Documentation Center of Cambodia

 

Building Democracy in Cambodia through Legal Education

Witnessing Justice 30 Years Later

 

Public Village Forum in Chong Kal District

Oddar Meanchey Province

 

February 5 - 7, 2014

 

Photo by: Sivneath VONG, Vannak PHON, Sok-Kheang LY, and Seb KOR

Oddar Meanchey province is located north of Cambodia and borders Thailand. One of its five districts, Chong Kal, will host a Public Village Forum (PVF) on February 6, 2014. The district was named during the Sangkum Reastr Niyum era (or Socialist Populist Regime). This province was once covered by dense forests and mountainous ranges, where the Khmer Rouge used as bases to attack the Khmer Republic of Lon Nol between 1970 and 1975. After gaining victory on April 17, 1975, this area was faced with tragic but memorable history.

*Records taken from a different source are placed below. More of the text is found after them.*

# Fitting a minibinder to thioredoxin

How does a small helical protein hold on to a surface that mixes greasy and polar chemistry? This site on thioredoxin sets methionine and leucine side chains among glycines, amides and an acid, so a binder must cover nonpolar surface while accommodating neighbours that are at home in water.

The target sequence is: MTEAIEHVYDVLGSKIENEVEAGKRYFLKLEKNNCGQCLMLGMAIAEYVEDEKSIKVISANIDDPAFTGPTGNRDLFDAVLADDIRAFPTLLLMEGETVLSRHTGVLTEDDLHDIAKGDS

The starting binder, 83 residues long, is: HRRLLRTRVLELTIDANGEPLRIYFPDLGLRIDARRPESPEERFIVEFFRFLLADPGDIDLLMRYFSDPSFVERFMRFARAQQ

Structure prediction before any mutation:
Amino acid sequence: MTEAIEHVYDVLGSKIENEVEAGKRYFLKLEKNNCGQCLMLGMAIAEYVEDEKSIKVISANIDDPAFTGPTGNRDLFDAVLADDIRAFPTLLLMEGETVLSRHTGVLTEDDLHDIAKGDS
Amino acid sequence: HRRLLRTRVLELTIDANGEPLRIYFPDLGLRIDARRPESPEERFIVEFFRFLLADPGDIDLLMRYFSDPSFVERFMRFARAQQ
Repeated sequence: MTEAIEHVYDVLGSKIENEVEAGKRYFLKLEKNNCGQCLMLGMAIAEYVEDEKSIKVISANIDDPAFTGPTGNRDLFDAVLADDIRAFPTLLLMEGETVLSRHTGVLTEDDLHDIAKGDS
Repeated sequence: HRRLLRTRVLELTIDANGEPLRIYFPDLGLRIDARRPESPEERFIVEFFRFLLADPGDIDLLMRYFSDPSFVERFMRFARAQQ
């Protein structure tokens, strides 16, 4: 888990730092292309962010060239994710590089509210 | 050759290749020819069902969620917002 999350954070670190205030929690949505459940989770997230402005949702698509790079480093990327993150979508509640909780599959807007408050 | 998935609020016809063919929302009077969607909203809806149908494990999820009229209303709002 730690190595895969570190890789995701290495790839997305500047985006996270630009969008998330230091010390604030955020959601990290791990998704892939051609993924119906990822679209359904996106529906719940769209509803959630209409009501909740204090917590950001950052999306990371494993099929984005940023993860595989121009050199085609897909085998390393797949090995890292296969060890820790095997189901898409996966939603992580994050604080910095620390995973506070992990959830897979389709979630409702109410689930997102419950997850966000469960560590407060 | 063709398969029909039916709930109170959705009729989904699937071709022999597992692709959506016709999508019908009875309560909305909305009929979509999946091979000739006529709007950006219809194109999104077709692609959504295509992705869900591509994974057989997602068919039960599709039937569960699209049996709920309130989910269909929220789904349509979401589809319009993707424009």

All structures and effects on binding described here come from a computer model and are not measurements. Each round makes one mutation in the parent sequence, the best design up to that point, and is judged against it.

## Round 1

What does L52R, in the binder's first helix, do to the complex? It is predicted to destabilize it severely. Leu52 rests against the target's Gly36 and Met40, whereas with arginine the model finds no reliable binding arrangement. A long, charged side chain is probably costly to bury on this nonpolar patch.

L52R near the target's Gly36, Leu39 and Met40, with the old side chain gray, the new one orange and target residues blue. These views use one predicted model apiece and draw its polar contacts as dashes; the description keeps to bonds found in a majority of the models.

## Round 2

The Cambodia's civil war protracted between 1979 and 1998. The geographic and strategic advantage of Oddar Meanchey province was used to carry out guerrilla warfare against the People's Republic of Kampuchea (PRK) supported by Vietnamese forces. In response, K-5 plan (or Phen Ka K-5) was hatched. It was regarded as an aggressive initiative to destroy resistance bases, close the border with Thailand, eliminate the resistance forces, strengthen the PRK regime, and force the Vietnamese forces to withdraw from Cambodia by 1990. The people from all walks of life, including PRK's cadres themselves, were mostly conscripted. Among them, the ethnic Chinese (Khmer half-blooded Chinese) were specifically discriminated and targeted for the dangerous work. In 1983, the ethnic Chinese were classified and coded as "351." They were forcefully recruited to work on the K-5 Plan and continued to suffer the most during the PRK rule, although 225,000 out of 400,000 Chinese, according to Ben Kiernan, had died under the KR rule (1975-1979). Despite the numerous deaths of the ethnic Chinese, no genocide charge was built up against the surviving KR leaders.